The UK government’s Online Safety Bill — “to keep children safe, stop racial hate and protect democracy online” — was introduced to the House of Commons on Mar 17, 2022, and is claimed to solve every problem from romance scams to cyberflashing.
The only thing that matters is that it supercharges censorship by corporations. They already falsely claim the right as “private companies” to block any information they don’t like (see the laws of common carriage). Now they will also get orders from government.
Hate speech laws are controversial because they broaden restrictions on the advocacy of violence to mere expressions of intolerance. In an era of identity politics we soon see the problem of laws concerned with “protected classes” — some are more equal than others.
Facebook has just allowed the advocacy of violence against Russians. Which earthly deity sits on the throne and decides whose protection from hate speech shall be rescinded this month?
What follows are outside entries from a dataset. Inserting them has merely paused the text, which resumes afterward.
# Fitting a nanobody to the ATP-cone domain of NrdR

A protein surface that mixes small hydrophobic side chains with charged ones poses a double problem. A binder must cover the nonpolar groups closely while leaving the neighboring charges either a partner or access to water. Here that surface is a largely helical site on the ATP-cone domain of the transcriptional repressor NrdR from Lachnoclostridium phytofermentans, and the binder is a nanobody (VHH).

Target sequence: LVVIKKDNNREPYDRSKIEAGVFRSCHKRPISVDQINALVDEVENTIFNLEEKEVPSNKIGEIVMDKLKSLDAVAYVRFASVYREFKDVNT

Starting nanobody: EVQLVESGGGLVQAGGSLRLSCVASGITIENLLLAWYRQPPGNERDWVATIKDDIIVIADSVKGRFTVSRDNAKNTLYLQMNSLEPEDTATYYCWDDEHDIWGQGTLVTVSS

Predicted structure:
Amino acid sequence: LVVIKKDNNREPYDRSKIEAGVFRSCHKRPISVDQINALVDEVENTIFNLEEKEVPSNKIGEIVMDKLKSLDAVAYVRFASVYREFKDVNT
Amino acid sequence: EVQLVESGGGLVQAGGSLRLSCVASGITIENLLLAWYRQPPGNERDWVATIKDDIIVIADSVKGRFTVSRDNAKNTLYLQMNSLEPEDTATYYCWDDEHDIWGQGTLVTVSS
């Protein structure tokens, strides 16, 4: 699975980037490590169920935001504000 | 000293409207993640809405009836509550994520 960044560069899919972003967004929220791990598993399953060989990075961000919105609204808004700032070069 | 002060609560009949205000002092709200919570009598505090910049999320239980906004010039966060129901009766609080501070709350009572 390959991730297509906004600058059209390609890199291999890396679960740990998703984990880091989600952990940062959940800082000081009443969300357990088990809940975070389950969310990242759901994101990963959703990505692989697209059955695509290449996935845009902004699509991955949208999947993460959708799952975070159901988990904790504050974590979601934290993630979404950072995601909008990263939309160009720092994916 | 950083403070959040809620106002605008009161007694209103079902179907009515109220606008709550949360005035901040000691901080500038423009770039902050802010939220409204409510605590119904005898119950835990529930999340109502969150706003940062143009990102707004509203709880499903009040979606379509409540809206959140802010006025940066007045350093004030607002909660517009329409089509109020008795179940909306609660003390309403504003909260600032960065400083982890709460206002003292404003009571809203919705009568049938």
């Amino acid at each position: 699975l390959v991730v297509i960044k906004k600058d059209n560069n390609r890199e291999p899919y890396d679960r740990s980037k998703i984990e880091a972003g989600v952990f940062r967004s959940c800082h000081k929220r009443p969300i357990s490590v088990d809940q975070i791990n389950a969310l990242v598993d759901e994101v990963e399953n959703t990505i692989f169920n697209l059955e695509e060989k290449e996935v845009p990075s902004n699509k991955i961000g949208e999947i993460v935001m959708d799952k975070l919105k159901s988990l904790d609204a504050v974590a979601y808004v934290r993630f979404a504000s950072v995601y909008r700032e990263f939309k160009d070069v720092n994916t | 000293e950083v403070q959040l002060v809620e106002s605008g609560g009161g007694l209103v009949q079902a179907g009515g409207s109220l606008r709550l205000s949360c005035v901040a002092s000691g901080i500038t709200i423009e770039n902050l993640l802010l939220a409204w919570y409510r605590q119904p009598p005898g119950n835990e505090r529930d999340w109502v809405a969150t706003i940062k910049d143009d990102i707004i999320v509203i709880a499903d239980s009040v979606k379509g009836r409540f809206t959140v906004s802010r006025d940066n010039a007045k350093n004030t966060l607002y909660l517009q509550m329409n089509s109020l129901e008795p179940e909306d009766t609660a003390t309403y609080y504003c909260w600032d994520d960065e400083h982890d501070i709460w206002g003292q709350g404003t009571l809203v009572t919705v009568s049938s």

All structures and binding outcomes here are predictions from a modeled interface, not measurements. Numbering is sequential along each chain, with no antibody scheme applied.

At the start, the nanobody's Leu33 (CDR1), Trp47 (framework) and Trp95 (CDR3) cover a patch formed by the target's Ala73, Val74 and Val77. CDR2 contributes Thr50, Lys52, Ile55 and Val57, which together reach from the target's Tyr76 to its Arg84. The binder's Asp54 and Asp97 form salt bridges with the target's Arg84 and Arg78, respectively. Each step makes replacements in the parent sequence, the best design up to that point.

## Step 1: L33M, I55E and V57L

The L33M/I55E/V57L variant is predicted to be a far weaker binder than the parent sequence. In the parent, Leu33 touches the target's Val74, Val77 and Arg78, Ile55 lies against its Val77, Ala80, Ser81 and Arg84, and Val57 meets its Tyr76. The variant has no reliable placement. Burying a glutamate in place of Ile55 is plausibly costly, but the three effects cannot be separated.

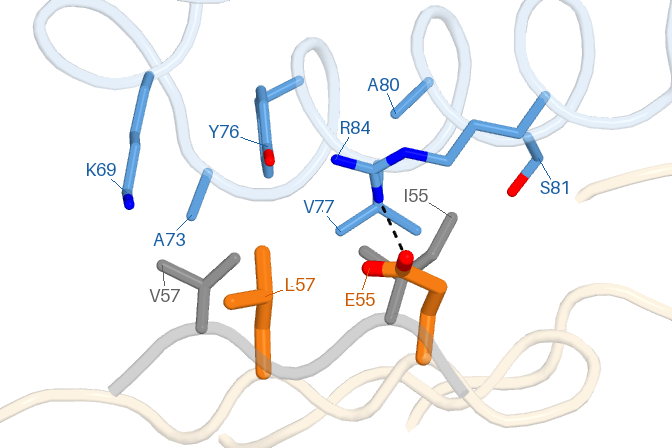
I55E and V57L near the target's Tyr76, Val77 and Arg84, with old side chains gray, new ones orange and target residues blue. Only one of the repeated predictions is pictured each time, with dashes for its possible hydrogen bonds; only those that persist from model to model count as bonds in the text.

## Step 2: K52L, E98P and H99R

George Orwell’s resonant phrase dates from the era when the Soviet Union promoted laws against “hate speech” precisely because they could be manipulated politically.
Eric Wilson’s book, Government of the Shadows: Parapolitics and Criminal Sovereignty, shows how personal interest is transmitted through the corporate and political world. It is precisely the sectarian and the venal who mask their enmities and rivalries under the cloak of civility.
Political correctness is just about being polite? Sure it is.
The irony is that hate crime traces its roots to the post-Civil War reconstruction era:
“The first historical period that is usually considered, is the nineteenth-century post-American Civil War period when federal civil-rights statutes were passed by the American Congress to protect vulnerable groups of people who were victimised because of their race and prior status as slaves.” 
These are the laws such as the 14th Amendment that were supposed to protect personhood. Yet corporations abused this law to extend “equal protection” to themselves. The vast majority of rulings under the 14th Amendment were corporations seeking advantage in law; relatively few favoured former slaves.
Thus we find ourselves in an era of the woke corporation which can deny equal service to citizens because it claims to have an identity, feelings, even a corporate spirituality.
“There are absurdities that flow from granting legal fictions Constitutional rights that were intended for humans. Corporations don’t have minds, and without one it is hard to see how a corporation “thinks” about any political issue du jour from gay rights to the budget deficit. Without a soul, it’s hard to conceptualize how a corporation could “believe” in anything whether it is transubstantiation of communion or the morality of birth control. But here we go again. A corporation makes a Constitutional claim to the righteousness of their legal position.” 
The new fascism
Individuals are no match legally for a corporation, so our rights are trampled while society is reshaped in the image of corporations.
Perhaps this is a new definition of fascism. It is no longer state corporatism because it doesn't require the state. The new fascism is the transnational brotherhood of corporations with the same rights as the individual, but much greater might.